I agree with those who have said the "emotion" of dealing with the living can be at least as confronting and difficult as that of dealing with the dead.
While saying that we deal with cases because it's our job is true, I'm not sure it tells the whole story. As an outsider looking in, it's very easy to lose track of the data-gathering and analytical aspects of going to a scene, performing an autopsy, or simply reviewing a report. The more involved you are in the final product -- be it responsibility as a student for answering questions about the case to your attending, as a resident or fellow for answering questions to attendings or sometimes family/police/etc. depending on the case and your supervisors, & preparing reports, or as an attending who is expected to have an answer for everything for everyone -- then the easier I have found it to focus on what I need to figure out rather than getting sidetracked on emotional things.

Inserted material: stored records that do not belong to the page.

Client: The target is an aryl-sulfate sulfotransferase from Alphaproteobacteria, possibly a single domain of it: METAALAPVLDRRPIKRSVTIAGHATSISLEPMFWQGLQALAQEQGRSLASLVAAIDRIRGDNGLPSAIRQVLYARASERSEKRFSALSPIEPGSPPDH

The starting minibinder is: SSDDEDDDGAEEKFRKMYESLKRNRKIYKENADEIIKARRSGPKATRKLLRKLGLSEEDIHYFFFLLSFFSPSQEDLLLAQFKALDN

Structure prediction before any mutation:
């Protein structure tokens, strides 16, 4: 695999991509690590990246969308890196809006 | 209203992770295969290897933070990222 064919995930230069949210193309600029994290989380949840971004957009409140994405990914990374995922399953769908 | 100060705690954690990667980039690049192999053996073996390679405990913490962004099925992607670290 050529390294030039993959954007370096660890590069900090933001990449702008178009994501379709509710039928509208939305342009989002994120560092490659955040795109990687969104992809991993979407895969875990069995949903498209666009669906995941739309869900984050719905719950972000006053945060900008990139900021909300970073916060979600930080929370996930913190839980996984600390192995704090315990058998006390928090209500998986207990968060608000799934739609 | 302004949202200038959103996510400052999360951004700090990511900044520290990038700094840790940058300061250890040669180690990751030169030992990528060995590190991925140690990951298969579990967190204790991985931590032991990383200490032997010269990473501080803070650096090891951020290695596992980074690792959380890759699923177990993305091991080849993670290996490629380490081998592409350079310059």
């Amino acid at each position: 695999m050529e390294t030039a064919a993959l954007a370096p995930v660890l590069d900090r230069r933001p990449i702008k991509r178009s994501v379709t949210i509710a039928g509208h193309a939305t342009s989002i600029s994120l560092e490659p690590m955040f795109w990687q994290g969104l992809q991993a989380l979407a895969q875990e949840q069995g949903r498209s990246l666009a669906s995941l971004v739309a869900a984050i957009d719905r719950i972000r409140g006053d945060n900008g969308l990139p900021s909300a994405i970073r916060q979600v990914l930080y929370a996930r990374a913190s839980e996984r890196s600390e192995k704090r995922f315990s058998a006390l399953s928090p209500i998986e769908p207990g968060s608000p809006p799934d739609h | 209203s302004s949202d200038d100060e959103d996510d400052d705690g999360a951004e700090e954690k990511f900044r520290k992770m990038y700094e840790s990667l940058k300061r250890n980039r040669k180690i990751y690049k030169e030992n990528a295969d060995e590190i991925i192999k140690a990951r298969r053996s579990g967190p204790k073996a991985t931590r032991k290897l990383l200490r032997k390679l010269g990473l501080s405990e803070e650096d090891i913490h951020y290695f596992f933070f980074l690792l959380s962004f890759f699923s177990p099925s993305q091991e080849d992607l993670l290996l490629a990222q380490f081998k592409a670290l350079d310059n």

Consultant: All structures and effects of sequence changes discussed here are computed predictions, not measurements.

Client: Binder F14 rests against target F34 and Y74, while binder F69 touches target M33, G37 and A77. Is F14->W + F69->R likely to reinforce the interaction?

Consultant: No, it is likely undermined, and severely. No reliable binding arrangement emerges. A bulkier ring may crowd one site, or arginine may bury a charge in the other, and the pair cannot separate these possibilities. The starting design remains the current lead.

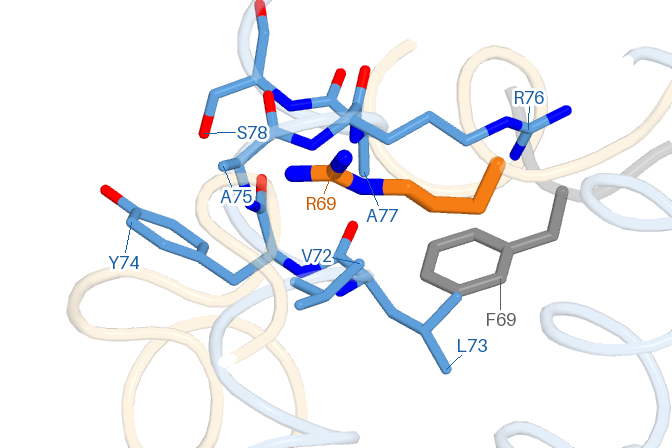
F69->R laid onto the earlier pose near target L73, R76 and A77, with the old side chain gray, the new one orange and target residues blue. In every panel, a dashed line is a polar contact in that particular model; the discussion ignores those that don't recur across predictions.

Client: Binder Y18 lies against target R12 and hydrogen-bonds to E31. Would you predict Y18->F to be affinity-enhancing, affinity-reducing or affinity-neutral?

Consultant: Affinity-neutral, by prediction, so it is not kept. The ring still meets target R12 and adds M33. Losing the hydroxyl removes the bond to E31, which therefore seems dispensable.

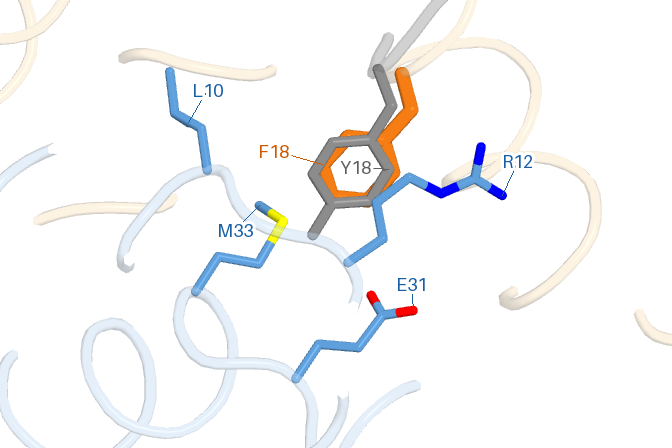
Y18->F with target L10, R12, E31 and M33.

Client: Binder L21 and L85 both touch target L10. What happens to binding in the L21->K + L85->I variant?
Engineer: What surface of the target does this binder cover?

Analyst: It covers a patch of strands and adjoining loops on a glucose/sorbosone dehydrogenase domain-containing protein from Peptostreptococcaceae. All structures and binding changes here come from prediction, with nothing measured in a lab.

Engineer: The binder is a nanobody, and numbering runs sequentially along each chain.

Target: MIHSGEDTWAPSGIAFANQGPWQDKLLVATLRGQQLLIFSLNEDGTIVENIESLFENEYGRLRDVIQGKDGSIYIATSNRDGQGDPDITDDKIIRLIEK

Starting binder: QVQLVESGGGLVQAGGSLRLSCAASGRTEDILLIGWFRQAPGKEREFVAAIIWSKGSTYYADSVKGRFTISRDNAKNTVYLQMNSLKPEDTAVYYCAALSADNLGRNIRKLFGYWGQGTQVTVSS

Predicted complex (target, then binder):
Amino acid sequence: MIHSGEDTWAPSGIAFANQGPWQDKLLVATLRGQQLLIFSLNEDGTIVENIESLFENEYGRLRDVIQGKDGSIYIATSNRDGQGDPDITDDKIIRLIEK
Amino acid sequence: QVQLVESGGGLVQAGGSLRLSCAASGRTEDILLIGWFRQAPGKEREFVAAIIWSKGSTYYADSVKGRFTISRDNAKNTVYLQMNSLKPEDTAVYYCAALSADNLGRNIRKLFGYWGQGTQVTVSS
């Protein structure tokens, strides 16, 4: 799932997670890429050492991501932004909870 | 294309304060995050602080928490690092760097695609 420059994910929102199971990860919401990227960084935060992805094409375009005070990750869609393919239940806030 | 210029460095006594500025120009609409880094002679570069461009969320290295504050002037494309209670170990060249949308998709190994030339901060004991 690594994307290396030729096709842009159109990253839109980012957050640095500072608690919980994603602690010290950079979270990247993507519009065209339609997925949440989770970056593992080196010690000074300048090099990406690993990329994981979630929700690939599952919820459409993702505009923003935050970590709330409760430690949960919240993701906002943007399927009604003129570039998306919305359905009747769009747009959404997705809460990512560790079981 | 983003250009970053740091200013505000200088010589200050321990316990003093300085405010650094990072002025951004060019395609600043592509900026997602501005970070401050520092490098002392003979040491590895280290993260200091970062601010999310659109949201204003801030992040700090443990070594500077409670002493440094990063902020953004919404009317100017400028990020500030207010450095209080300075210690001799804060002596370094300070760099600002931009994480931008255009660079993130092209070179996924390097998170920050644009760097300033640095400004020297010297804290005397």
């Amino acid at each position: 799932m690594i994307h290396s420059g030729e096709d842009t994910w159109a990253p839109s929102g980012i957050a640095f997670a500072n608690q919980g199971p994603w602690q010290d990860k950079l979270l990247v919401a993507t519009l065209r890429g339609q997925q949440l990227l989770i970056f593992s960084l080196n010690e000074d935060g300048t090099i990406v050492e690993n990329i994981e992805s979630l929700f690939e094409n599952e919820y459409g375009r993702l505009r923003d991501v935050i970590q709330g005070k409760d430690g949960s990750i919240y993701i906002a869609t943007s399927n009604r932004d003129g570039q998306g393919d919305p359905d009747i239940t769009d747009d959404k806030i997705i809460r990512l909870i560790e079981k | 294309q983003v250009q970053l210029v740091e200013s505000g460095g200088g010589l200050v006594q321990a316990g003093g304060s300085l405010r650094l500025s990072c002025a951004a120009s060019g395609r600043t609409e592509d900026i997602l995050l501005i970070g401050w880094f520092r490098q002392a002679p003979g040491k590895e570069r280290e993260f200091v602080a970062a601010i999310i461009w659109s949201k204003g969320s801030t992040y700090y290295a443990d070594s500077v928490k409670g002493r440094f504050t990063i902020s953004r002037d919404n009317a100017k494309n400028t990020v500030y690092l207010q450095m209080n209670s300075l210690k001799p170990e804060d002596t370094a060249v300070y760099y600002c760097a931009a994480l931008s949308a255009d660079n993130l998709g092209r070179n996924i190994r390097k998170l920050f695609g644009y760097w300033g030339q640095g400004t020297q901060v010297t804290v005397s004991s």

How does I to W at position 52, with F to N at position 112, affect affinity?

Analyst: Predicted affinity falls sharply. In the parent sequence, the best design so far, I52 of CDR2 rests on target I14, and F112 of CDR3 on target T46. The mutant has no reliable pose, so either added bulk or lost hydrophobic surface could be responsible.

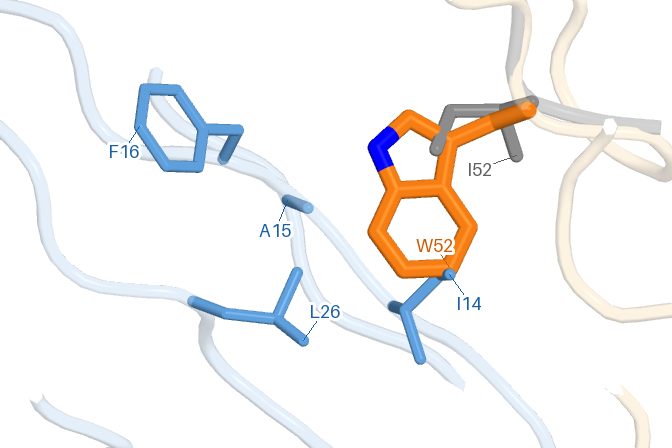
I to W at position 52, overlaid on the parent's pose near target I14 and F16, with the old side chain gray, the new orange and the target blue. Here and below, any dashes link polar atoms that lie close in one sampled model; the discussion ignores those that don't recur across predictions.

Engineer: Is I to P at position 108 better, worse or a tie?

With the living, I think it's easier to reach a point where you know you can't do anything else EXCEPT get lost in the emotion OR learn to move on to the next patient you CAN help.
In both cases, experience helps. The first few forensic cases I was involved with as a junior medical student, I was somewhat startled at how it affected me -- for me, I could sense a little inner balance tilting back and forth between over-objectifying the process and being weirded out emotionally, until after a few cases I felt comfortable both at the autopsy and after I walked away.
It just so happens that medical school offers much more experience with the living than with the dead -- entire classes devoted to giving patients bad news, convincing a pre-teen to trust you enough to tell you they might be pregnant and what to do when that happens, and treating the terminally ill -- so most students all the way to senior attendings are more comfortable with life, all the way TO but not quite AFTER the end of it.
That's not to say that I don't get emotional about cases, to some extent or other. But, I have a lot more to do than dwell on the parts of the case that would normally make me sad, disgusted, or even angry, were it a personal acquaintance or family member.